戈一般分爲三種形式:直內戈、曲內戈和銎內戈。冷麪閻羅的長戈爲不容易掉頭的直內戈,戈頭爲錯銀目紋。戈的柄稱“柲”,頂端銅帽稱“柲冒”,金屬柄的又作“鉍”。鉍尾有鐏,鐏的使用只是爲了便於使戈者在不用時插在地上,不致斜,所以在柄的尾端加上一個銅製鐏,並不能殺傷敵人。不過,冷麪閻羅的戈鐏卻帶有尖刺鋒刃,也可用於刺擊。

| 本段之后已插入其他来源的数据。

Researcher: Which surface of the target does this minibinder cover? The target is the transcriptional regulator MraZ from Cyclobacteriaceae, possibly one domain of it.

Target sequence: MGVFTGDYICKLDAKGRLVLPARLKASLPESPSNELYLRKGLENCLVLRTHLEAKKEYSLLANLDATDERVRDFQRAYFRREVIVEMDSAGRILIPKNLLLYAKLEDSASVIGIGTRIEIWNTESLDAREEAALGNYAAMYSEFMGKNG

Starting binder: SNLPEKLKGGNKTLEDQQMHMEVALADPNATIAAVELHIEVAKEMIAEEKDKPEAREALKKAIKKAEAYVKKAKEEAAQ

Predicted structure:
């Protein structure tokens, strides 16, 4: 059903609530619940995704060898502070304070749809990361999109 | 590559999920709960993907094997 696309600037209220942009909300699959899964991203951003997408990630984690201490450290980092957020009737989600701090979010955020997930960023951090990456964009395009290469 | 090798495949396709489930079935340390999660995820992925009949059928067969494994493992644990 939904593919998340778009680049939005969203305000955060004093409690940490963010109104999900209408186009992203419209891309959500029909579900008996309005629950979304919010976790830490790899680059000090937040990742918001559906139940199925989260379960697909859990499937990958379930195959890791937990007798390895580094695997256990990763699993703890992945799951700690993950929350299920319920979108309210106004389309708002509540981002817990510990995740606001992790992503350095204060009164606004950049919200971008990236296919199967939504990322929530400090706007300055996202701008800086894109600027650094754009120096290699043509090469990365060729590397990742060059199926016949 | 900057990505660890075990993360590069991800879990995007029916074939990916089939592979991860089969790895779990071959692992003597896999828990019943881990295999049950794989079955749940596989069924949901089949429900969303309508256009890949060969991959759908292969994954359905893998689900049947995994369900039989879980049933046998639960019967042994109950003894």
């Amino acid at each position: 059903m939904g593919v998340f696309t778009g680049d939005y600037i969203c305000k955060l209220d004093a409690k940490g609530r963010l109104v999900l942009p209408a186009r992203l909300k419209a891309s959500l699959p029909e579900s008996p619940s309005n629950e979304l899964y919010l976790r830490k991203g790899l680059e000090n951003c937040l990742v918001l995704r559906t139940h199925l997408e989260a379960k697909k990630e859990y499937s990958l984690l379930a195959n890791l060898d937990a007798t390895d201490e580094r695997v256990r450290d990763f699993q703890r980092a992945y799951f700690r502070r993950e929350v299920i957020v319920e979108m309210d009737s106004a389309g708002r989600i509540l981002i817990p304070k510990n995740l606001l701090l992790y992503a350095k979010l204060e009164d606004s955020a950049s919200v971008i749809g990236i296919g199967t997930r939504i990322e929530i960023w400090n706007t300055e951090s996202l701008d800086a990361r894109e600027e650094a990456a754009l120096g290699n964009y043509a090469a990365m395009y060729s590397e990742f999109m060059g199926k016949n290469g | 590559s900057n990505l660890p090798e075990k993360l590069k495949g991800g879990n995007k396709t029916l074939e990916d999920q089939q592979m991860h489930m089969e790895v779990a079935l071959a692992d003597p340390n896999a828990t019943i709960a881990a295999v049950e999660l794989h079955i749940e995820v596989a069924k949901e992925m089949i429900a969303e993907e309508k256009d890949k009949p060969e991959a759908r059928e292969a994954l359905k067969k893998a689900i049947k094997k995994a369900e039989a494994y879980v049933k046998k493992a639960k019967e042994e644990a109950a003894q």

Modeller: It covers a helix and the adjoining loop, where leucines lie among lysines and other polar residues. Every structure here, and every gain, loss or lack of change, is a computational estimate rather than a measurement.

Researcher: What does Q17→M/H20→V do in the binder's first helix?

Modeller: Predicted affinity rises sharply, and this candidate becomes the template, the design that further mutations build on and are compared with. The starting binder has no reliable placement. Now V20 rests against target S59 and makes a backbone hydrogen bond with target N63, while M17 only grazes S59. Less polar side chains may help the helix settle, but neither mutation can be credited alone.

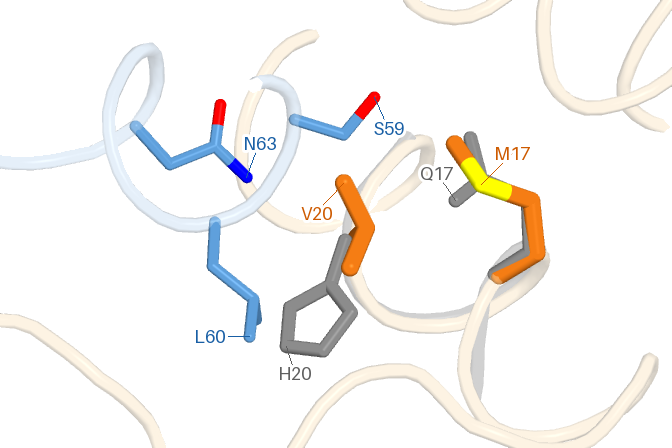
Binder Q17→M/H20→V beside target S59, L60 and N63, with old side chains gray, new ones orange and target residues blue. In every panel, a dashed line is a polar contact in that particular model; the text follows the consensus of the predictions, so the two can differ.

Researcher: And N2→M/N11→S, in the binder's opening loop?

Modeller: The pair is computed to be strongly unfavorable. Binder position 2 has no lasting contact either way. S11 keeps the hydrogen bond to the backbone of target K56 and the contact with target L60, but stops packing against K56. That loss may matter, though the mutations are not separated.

冷麪閻羅的長戈之所以叫白鱗戈,是因爲戈的長鉍是白色,密密麻麻的刻着鱗紋。
白鱗戈一掃,一勾,一啄,一割,緊接着一劈擊,每一次使戈,冷麪閻羅都是要命的招。
祝融的火焰刀一劈,一砍,一刺,一撩,一抹,一攔,一截,一裹胸,每使出一刀式,火焰刀上的焰火都會隨之迸發。
兩人用一長一短武器來來往往共鬥了八百餘合,從天上打到地上,又從地上纏殺到空中,卻依然勇猛不減。
在一座高山流水的長石橋上,有四人正在等待。他們是毛犢、羽嘉、介鱗、介潭。
毛犢爲獸類之祖先,羽嘉爲飛蟲之祖先,介鱗爲魚類之祖先,介潭乃有鱗甲動物之祖先,地位僅在混沌三聖獸祖龍、元鳳、始麒麟之下。
不久,一位高貴的女子來了,她渾身散發着神聖的光暈。
“西王母,你怎麼纔來,不會是被你女兒龍吉公主絆住了腳吧,我們可是等了很久了。”羽嘉不悅的道。
“當然不是,是師尊女媧娘娘有旨意,所以我才和昊天商量了會兒,怎麼,等不及了?”王母娘娘道。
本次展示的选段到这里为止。